It’s a cloudy October day, the air is crisp as you step out outside. You look at the huge maple tree in your front yard, and at the rows of oaks and birches that line the streets in your neighborhood and you notice that the world is a little less green. Burnt oranges, bright yellows, and warm reds create a canopy of autumnal tones that make the day seem a little less gloomy. Have you ever wondered why leaves change color in the fall? What’s the science behind it all?
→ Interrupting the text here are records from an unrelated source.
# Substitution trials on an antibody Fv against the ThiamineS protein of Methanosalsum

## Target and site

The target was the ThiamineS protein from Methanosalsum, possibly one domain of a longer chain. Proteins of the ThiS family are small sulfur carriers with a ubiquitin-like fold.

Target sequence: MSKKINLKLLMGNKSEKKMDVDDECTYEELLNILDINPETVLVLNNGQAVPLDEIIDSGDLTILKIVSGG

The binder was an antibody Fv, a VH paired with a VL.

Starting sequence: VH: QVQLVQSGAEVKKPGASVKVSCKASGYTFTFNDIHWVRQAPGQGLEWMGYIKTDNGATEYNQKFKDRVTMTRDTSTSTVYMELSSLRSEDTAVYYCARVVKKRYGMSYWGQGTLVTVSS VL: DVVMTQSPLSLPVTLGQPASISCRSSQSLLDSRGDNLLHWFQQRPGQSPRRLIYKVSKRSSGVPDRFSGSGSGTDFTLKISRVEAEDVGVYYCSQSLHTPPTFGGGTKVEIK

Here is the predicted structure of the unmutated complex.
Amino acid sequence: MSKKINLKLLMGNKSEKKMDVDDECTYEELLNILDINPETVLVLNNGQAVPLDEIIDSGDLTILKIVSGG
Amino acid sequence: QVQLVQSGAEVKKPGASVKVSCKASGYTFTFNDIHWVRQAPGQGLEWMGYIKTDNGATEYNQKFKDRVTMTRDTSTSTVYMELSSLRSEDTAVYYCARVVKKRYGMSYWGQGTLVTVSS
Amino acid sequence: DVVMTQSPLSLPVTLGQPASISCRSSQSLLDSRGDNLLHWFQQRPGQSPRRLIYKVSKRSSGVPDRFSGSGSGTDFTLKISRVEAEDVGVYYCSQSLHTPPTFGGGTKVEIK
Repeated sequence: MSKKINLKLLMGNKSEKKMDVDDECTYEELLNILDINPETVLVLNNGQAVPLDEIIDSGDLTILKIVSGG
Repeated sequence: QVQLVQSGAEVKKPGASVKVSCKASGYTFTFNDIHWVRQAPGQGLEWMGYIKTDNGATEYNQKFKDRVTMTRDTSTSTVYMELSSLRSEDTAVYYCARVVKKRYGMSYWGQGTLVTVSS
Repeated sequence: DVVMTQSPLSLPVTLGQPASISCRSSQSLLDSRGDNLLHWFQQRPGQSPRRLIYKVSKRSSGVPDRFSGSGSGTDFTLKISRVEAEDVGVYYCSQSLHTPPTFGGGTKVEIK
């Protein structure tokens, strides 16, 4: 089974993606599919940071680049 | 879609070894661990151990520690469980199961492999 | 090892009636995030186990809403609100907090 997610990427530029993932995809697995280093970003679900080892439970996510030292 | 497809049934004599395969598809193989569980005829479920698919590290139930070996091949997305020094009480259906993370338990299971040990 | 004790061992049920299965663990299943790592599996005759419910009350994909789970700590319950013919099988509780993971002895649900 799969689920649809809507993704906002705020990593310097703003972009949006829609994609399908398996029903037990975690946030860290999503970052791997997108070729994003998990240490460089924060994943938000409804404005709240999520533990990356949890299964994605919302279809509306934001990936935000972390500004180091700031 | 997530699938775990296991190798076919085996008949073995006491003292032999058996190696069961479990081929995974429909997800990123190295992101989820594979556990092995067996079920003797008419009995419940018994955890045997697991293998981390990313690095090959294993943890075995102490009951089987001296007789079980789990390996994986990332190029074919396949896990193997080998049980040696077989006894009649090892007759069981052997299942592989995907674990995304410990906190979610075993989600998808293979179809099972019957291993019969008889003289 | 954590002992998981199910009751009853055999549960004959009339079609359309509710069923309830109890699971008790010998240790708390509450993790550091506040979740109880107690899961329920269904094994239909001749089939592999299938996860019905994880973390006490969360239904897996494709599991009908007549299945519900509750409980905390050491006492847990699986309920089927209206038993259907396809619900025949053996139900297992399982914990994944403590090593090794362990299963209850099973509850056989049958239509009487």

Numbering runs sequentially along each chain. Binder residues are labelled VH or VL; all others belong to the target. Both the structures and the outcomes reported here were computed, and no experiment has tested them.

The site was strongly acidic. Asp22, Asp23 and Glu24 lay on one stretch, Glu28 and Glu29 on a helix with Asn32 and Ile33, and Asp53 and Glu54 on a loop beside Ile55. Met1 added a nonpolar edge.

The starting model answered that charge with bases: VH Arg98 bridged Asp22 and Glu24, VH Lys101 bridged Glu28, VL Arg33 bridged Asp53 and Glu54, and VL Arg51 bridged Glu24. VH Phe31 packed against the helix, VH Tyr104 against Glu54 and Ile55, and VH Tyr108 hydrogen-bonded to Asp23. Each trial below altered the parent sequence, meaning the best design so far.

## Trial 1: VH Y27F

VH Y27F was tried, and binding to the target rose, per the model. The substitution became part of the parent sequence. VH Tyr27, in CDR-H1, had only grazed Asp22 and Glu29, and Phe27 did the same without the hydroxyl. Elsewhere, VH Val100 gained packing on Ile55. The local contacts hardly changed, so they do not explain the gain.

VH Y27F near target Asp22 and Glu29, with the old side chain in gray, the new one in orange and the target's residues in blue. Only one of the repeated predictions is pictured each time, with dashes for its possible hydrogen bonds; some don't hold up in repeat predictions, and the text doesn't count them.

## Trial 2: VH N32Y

According to the University of Tennessee’s Agricultural Extension Service, leaves contain ‘chloroplasts’ which are disk-like structures within cells that produce food for the tree. This process is called photosynthesis, where light energy is converted into chemical energy (pretty cool right?). Inside the chloroplasts, light is captured and used to transform carbon dioxide and water into oxygen and sugars. Chemical energy gets stored in sugars and is converted into food. Chloroplasts’ contain chlorophyll, the most important tree pigment, which gives leaves their green color. It absorbs sunlight, making it critical for photosynthesis. An abundance of sun brings about an abundance of chlorophyll making it the dominant pigment. An article written by the Pennsylvanian Department of Conservation and Natural Resources explains that as autumn takes hold chlorophyll loses its edge, becoming dormant as the sunlight hours shrink and the temperatures cool down. Since the leaves are no longer able to produce food for the tree, they break down chlorophyll, and orange and yellow pigments, called carotene and xanthophylls, surface. These pigments emerge in leaf cells to protect chlorophyll from damage. The vivid reds come from pigments called anthocyanins which are manufactures from sugars in the leaf. The sugars are stored in the twigs for next spring when leaves emerge again. This cyclic pattern repeats itself every September in countries that experience seasonal weather.
Although it might seem trivial, fall colors are one of those intangibles that make life exciting. The quantity and quality of the color vary depending on weather, sunlight and soil moisture. An article by the department of Biology at Appalachian State University states that trees are extremely sensitive to environmental shifts. Climate change can result in higher temperatures, increased precipitation, and increased cloud cover, which all act together to disrupt the vibrancy, longevity and brilliance of fall tones. If global warming results in higher temperatures this would mute, and delay fall tones by causing confusion to the trees physiology. According to the article, the disconnect between extreme temperatures disrupts the ‘synchrony of color development’ causing trees to change color at sporadic times for differing lengths of time. Extreme weather and an increase in precipitation of all forms means high cloud cover which directly links to low light levels and a low photosynthesis rate. A reduction in photosynthesis production lowers a trees sugar reserves and sugars are ‘necessary to stimulate synthesis of anthocyanins’ giving leaves their colors.
Although less autumnal foliage does not rank high on the list of concerns regarding global climate change, the brief viewing period of subdued colors could be acting as a canary in a coal mine signalling us of the more consequential problems we will face if we do not take action against climate change.